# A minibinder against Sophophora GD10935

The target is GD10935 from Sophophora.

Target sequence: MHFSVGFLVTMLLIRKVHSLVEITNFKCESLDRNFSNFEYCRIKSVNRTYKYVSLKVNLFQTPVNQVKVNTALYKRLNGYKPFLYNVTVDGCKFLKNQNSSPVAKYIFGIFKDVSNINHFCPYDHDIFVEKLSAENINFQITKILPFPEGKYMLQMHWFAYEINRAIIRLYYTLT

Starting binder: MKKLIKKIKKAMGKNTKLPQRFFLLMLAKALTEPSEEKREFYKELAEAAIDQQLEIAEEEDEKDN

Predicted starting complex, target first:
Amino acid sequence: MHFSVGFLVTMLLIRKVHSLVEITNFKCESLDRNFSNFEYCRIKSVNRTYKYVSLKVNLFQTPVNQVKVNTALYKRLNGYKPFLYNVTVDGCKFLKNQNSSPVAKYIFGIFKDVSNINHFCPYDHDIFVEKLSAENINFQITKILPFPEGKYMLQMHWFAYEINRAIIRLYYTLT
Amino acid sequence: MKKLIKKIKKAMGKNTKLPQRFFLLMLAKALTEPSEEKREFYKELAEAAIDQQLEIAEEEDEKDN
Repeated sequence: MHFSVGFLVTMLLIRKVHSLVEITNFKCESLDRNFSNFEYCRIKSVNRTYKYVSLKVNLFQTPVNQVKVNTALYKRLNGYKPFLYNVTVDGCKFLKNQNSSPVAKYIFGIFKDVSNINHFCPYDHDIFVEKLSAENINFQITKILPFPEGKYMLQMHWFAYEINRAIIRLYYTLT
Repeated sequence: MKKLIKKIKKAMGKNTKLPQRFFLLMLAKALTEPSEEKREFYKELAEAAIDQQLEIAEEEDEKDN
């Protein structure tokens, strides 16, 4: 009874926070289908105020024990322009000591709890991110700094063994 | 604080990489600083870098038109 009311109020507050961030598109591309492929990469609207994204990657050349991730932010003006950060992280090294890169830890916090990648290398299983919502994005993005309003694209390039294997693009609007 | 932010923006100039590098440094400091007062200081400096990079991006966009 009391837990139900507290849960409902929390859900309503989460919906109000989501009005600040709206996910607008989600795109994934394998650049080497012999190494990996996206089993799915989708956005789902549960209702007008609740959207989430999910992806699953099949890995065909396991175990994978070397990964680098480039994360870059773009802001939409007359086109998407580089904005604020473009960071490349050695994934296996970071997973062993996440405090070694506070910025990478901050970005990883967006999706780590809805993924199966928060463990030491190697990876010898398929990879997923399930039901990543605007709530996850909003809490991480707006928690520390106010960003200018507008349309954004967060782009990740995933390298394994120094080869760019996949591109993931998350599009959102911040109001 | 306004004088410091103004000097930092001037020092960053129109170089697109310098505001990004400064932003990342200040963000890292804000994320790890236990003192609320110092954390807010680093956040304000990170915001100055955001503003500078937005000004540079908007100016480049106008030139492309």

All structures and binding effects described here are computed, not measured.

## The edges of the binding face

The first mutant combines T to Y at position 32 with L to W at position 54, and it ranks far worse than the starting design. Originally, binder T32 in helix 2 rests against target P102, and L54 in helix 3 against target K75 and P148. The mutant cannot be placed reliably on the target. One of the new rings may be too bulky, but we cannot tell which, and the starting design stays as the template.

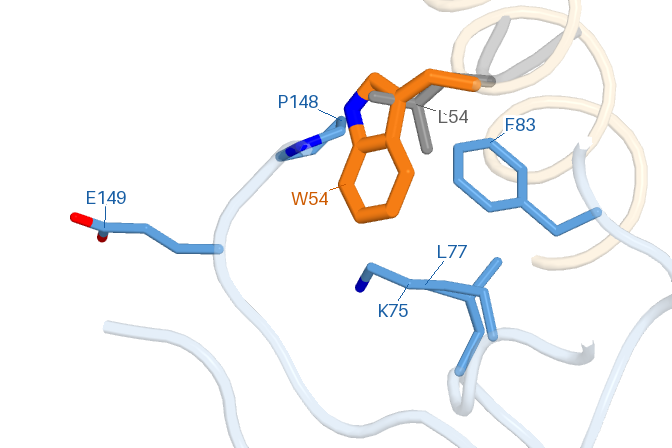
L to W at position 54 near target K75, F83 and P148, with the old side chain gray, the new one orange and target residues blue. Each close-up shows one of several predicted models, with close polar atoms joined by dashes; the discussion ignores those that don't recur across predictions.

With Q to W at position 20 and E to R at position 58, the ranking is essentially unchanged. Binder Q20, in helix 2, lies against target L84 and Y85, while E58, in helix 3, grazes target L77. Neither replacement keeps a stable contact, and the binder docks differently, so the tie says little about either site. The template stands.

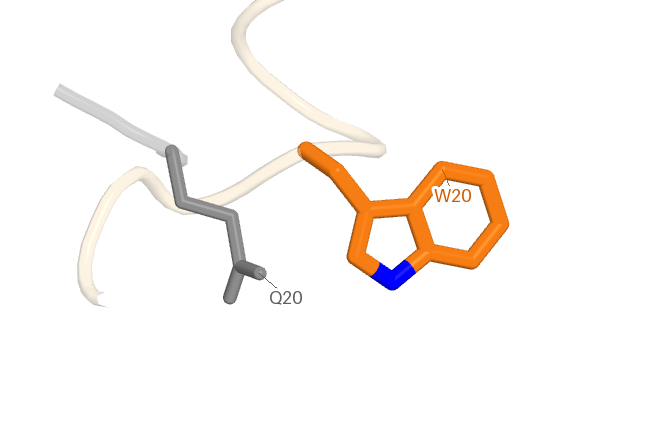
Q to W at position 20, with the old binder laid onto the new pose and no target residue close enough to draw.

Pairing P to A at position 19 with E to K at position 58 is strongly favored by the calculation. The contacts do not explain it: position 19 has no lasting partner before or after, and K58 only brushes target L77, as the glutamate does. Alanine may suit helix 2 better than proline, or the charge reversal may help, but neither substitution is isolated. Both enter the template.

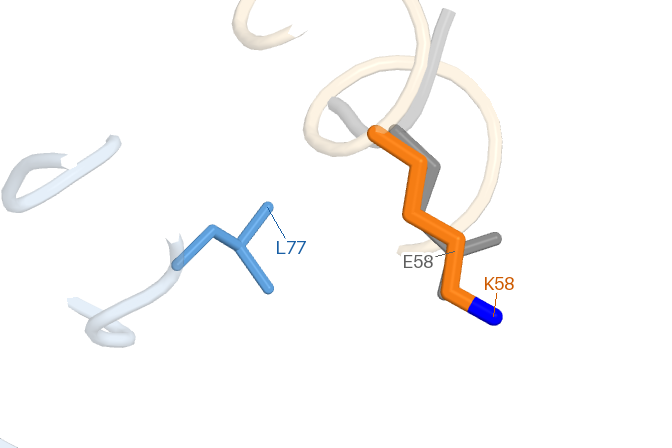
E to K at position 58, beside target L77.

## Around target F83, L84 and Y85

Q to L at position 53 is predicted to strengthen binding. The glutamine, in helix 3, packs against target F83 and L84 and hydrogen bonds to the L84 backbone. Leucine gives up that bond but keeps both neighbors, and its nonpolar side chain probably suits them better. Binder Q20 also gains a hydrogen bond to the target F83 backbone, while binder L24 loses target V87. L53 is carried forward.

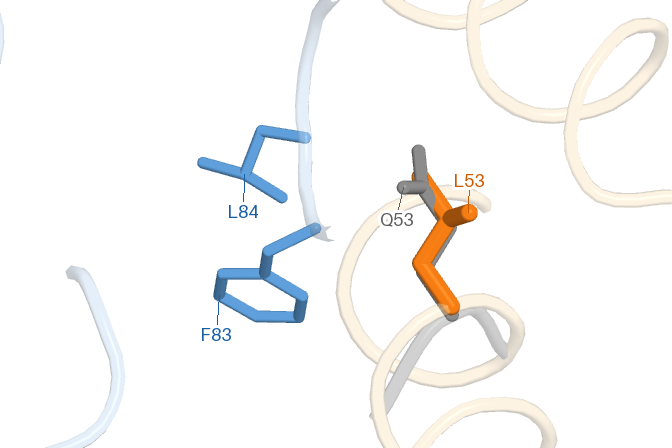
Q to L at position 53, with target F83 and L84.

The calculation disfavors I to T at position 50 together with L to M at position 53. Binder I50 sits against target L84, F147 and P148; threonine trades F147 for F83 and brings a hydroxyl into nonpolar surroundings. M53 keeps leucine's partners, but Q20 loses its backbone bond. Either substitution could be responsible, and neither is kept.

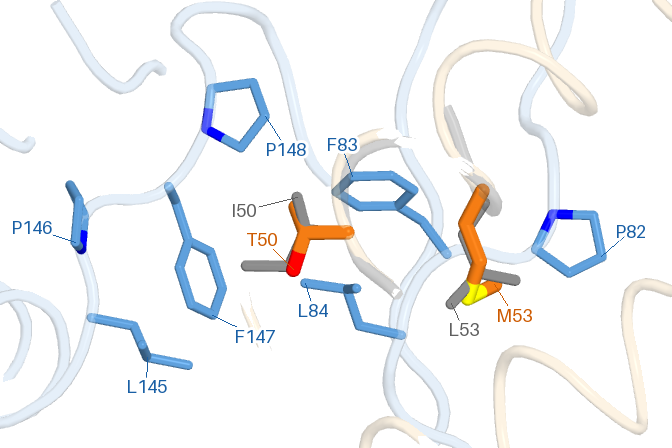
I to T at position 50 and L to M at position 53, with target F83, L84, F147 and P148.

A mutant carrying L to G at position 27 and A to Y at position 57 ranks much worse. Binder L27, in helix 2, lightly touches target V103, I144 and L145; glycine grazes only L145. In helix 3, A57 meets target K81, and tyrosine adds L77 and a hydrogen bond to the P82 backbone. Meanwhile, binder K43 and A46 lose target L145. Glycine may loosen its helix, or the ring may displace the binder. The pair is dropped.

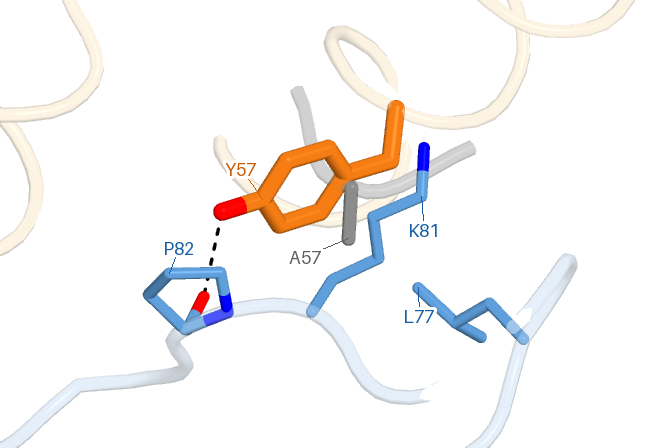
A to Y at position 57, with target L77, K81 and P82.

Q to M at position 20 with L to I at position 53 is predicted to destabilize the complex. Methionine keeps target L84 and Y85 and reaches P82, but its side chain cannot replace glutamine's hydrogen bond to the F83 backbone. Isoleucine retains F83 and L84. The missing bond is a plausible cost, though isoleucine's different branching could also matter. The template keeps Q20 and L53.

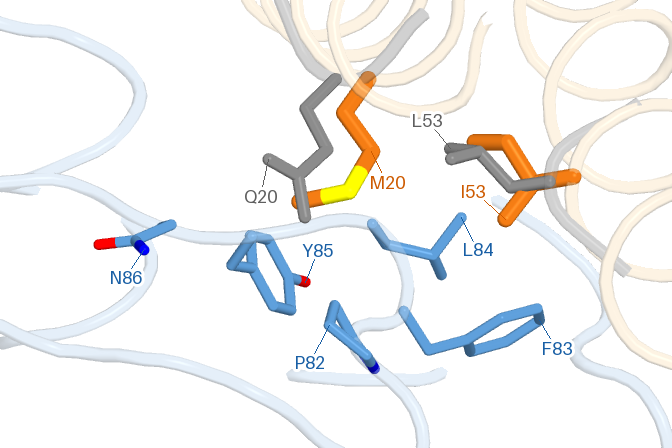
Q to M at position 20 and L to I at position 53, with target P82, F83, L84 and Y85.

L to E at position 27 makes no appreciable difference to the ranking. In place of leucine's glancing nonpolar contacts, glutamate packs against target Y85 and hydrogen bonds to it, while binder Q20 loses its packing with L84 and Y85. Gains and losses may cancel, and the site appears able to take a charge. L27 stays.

******

• Exercise aim
Wherever "glutamine" turns up in the records, copy the whole line.

• Answer box
Q to L at position 53 is predicted to strengthen binding. The glutamine, in helix 3, packs against target F83 and L84 and hydrogen bonds to the L84 backbone. Leucine gives up that bond but keeps both neighbors, and its nonpolar side chain probably suits them better. Binder Q20 also gains a hydrogen bond to the target F83 backbone, while binder L24 loses target V87. L53 is carried forward.
Q to M at position 20 with L to I at position 53 is predicted to destabilize the complex. Methionine keeps target L84 and Y85 and reaches P82, but its side chain cannot replace glutamine's hydrogen bond to the F83 backbone. Isoleucine retains F83 and L84. The missing bond is a plausible cost, though isoleucine's different branching could also matter. The template keeps Q20 and L53.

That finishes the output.